Genome Research 2018 çalışmasına anında tepki geldi. Chilean Association of Archaeologists (Şili Arkeologlar Derneği) ve Chilean Society of Biological Anthropology (Şili Biyolojik Antropoloji Derneği), araştırmanın yayınlanmasının üzerinden bir hafta geçmeden araştırmayı etik dışı olarak nitelendiren yorumlar yayınladı.
National Monuments Council'den izin almadan "arkeolojik, antropolojik veya paleontolojik kazılar yapmak" Şili'de yasalara aykırıdır. Ata'nın örneğinde muhtemelen böyle bir şey gerçekleşmedi. Bir başka yasal sorun da Genome Research projesine hiçbir Şilili araştırmacının katılmamış olmasıydı.
Araştırmada ortaya atılan biyolojik iddialar da sorgulandı.
Ağustos 2018'de International Journal of Paleopathology'de yayınlanan bir devam makalesine göre, Ata'nın sıra dışı görünümünün genetik anormalliklerle hiçbir ilgisi olmayabilir. Bunun yerine, kemikleri doğum, mumyalama veya gömülme sırasında deforme olmuş veya belki de tamamen kaybolmuş olabilir.

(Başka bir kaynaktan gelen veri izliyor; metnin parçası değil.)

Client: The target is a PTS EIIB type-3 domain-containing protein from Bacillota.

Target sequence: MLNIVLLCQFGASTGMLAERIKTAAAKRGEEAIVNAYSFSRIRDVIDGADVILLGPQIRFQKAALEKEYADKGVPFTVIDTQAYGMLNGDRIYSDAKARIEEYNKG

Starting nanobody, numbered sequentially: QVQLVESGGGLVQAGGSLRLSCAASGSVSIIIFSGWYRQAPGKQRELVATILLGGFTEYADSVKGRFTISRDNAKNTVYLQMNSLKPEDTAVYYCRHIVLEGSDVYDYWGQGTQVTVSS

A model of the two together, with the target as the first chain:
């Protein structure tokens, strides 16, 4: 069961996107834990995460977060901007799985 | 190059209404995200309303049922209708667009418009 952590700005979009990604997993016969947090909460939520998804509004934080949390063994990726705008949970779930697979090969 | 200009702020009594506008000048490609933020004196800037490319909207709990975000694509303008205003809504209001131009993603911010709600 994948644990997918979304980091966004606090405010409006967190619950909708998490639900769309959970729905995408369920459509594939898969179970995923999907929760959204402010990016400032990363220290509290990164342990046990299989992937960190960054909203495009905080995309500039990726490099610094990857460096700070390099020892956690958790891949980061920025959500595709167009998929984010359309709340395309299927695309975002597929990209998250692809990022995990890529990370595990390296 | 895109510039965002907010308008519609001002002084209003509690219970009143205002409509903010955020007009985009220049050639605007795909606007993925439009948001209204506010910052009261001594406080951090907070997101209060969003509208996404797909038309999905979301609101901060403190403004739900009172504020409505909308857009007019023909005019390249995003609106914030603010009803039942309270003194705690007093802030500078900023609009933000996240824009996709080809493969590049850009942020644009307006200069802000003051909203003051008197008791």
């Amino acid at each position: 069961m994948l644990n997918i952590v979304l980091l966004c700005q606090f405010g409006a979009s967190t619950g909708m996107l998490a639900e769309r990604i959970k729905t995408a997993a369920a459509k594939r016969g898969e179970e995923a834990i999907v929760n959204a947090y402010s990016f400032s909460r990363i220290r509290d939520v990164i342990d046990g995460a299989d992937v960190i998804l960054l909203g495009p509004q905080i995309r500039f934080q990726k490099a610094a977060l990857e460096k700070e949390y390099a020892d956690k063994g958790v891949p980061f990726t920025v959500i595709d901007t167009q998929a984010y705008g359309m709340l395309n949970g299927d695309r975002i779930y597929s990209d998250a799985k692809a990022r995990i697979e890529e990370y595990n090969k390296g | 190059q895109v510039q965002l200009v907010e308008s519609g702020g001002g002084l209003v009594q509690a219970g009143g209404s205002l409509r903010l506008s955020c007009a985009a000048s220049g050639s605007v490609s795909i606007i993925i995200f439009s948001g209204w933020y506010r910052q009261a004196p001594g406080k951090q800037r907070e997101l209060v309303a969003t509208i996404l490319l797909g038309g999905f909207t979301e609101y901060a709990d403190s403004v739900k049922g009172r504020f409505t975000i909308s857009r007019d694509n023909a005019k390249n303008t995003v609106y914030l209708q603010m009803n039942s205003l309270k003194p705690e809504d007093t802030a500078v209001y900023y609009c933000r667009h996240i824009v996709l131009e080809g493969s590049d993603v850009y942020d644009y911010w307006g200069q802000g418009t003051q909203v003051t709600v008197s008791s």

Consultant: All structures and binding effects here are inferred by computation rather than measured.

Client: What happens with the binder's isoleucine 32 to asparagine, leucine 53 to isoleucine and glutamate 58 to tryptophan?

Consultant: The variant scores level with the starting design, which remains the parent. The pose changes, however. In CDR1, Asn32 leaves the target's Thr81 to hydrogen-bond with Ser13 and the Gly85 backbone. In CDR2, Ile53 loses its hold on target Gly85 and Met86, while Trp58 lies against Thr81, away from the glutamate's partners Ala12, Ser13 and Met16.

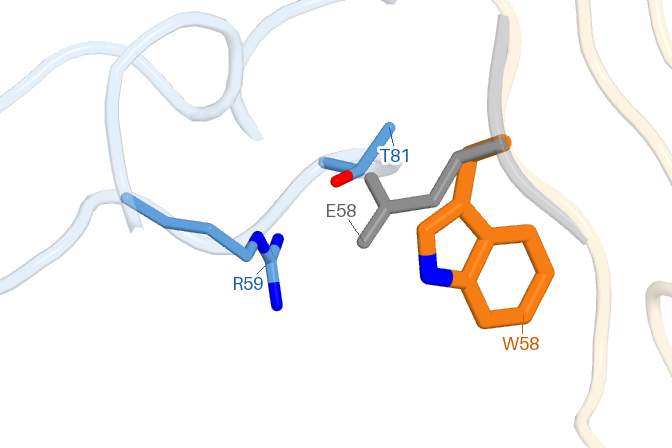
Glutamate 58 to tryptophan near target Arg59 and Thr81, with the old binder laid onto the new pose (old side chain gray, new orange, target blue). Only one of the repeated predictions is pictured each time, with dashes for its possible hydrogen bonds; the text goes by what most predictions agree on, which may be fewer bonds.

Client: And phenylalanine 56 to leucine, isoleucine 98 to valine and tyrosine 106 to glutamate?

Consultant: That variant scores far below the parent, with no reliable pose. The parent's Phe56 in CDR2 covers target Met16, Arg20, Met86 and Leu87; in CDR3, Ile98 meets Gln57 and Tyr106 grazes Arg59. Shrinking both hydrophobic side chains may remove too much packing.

Nolan ve ortak yazarlarından biri (UC San Francisco'dan Atul Butte) çalışmalarına yöneltilen eleştirilere cevaben bir açıklama yayınladı. Ekiplerinden hiç kimsenin iskelete dokunmadığını ya da görmediğini belirten yazarlar, yine de Ata'nın anavatanına iade edilmesini ve "insan kalıntılarına gereken saygının gösterilmesini" istediler.